As Widhelm and his SBDs were overtaking the larger carrier from astern, a Zero from the carrier Zuikaku that was flying combat air patrol made an overhead firing pass, puncturing the leader’s aircraft in the left wing, the tail, and the engine. Even as Widhelm attempted to keep formation, his now-overheated engine seized up, and he was forced to drop away. He successfully ditched the aircraft, and he and his rear gunner, ARM1c George D. Stokely, were able to get into their life raft before the plane sank. But it was a close call. As he later told an audience of workers at the Brewster Aircraft plant, “My plane sank 15 seconds after it hit the water, but the rear gunner and I got out on a life raft. The entire Jap force steamed right by us. One time we had to paddle with our hands to avoid being run down by a destroyer.” Nevertheless, the two men had a front row seat to see several of the planes of his strike group put three 3,000-pound bombs into Shōkaku’s flight deck, setting off fires that crippled her ability to handle flight operations.

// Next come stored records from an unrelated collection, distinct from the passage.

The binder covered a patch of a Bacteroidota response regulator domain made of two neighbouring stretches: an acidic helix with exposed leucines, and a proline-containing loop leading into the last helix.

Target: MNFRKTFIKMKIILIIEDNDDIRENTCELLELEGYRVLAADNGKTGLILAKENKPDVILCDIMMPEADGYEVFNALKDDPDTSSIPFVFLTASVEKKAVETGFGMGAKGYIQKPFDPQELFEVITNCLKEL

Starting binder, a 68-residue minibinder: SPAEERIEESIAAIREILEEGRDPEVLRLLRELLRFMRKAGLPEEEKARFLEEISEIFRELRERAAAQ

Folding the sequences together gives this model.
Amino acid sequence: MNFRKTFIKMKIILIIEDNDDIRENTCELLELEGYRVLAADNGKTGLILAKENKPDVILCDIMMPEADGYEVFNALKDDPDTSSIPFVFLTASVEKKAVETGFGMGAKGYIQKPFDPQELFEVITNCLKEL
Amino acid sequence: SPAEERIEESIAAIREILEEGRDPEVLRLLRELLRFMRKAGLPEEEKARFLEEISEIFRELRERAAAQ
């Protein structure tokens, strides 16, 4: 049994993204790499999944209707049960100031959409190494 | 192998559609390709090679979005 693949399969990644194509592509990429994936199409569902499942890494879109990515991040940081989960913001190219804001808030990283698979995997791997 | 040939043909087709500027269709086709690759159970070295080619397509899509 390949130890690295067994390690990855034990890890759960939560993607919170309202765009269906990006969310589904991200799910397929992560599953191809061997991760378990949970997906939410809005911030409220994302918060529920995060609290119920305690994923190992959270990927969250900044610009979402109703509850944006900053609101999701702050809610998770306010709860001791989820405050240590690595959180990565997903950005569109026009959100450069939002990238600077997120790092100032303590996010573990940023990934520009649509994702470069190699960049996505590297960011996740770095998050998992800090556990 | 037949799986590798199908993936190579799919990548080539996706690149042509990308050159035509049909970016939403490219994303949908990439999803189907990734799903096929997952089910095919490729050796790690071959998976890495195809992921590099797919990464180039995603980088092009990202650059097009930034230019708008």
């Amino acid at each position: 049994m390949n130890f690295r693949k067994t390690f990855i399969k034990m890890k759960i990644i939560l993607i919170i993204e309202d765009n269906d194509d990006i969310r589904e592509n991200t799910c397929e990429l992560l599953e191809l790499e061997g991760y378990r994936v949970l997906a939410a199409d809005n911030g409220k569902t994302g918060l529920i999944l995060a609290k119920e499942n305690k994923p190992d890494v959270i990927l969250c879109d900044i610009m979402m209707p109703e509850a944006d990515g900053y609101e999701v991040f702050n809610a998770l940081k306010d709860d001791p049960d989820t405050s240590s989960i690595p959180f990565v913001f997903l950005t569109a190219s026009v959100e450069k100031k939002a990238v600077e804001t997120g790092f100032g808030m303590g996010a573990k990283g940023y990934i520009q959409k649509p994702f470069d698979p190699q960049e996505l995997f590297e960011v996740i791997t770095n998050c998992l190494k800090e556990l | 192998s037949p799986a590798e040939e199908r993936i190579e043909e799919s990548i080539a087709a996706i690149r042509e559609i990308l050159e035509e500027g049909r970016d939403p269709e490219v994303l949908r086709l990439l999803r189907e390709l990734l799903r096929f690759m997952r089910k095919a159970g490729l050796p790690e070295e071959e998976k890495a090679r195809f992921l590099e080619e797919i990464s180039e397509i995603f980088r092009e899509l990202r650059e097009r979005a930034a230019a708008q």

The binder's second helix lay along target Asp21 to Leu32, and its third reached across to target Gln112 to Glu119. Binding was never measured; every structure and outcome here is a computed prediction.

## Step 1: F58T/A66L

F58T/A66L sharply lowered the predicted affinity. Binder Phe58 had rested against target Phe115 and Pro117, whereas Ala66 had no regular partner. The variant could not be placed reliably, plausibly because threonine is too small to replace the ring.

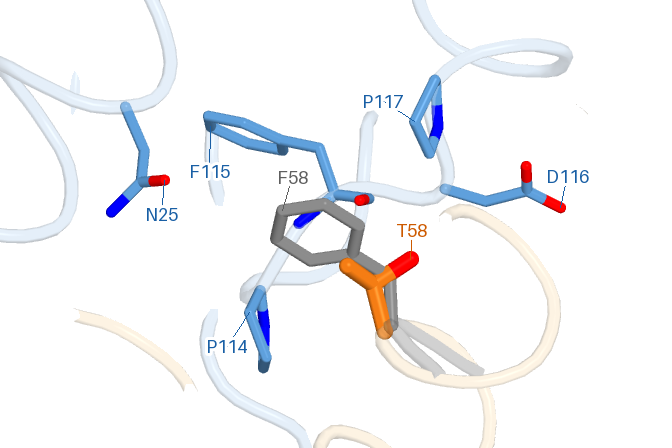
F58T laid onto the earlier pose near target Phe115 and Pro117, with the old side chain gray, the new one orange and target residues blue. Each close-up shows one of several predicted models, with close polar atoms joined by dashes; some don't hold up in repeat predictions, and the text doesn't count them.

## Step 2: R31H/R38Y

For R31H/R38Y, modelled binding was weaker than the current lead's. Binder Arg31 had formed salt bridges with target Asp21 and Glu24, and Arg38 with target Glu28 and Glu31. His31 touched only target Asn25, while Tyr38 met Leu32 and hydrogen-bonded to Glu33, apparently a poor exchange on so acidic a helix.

Three days later, Gus Widhelm and George Stokely were rescued by a PBY patrol plane. For his courageous leadership at the Battle of Santa Cruz, Widhelm was awarded a Gold Star in lieu of a second Navy Cross. A 1932 graduate of the Naval Academy, Gus Widhelm went on later in the war to command the first Navy nightfighting squadron in the South Pacific and to serve as operations officer for Carrier Task Force One during campaigns in the Central Pacific.